══ INFORMATION GIVEN ══

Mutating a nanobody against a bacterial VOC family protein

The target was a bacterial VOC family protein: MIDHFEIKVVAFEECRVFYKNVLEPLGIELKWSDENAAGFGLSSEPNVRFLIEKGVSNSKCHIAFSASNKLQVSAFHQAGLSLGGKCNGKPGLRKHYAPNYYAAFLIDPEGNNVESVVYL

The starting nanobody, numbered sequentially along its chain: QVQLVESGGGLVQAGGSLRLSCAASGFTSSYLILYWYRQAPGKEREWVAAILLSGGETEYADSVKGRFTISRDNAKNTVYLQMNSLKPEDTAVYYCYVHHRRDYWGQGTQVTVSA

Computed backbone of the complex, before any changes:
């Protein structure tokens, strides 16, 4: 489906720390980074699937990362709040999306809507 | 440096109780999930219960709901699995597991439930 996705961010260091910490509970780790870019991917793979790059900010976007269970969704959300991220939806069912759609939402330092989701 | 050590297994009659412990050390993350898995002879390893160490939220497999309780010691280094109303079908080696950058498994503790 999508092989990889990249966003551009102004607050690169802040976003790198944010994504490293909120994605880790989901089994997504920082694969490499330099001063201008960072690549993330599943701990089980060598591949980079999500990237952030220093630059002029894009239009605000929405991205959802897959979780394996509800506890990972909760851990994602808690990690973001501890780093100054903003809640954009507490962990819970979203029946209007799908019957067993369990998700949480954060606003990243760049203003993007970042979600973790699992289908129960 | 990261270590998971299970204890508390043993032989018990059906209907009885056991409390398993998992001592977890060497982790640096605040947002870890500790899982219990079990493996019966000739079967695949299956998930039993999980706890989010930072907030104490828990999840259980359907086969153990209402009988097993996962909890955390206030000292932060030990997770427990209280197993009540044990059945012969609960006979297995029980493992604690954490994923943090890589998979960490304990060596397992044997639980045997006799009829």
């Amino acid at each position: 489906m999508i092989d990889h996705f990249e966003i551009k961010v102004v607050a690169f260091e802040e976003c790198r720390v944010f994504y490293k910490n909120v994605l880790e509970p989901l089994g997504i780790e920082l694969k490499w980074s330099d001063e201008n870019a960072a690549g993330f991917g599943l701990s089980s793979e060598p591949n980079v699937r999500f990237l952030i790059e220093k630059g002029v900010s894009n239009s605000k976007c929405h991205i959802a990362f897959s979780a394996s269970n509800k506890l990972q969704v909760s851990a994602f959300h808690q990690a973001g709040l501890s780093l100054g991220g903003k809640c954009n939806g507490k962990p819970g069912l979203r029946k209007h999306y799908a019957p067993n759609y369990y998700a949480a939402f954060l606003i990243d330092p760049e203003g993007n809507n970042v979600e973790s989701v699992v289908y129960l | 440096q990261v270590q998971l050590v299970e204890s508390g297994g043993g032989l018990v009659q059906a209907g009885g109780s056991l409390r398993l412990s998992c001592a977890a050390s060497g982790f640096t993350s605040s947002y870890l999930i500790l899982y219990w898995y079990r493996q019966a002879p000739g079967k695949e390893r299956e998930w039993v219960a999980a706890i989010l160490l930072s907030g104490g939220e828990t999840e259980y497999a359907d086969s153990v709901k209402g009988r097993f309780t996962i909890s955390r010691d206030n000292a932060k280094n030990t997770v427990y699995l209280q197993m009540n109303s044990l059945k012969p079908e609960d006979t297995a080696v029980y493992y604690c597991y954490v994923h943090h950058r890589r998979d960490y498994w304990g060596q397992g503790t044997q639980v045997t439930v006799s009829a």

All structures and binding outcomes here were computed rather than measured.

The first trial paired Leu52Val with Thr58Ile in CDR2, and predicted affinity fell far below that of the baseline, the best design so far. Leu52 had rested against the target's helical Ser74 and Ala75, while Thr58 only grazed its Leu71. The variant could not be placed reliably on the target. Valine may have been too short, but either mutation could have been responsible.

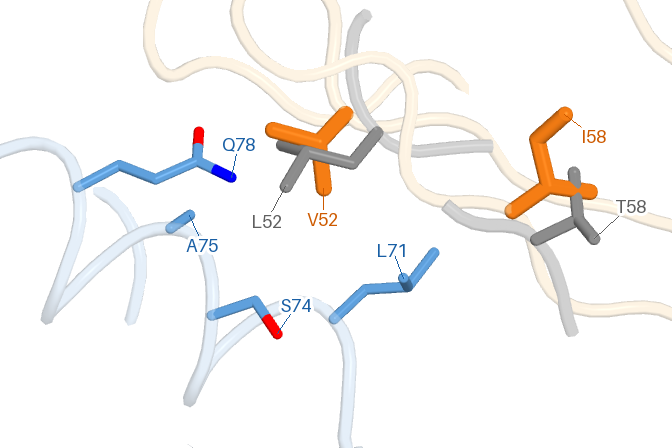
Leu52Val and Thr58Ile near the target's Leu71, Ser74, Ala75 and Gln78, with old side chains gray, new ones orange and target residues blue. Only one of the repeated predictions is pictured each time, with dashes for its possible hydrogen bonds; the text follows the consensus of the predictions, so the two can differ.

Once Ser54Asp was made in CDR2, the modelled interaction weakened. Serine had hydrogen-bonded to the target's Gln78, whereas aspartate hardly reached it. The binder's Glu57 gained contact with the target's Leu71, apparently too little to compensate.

═══

→ WORK TASK: Find every line in the records above that holds the word "nanobody", and copy each one.

→ ANSWER TO THIS EXERCISE:
Mutating a nanobody against a bacterial VOC family protein
The starting nanobody, numbered sequentially along its chain: QVQLVESGGGLVQAGGSLRLSCAASGFTSSYLILYWYRQAPGKEREWVAAILLSGGETEYADSVKGRFTISRDNAKNTVYLQMNSLKPEDTAVYYCYVHHRRDYWGQGTQVTVSA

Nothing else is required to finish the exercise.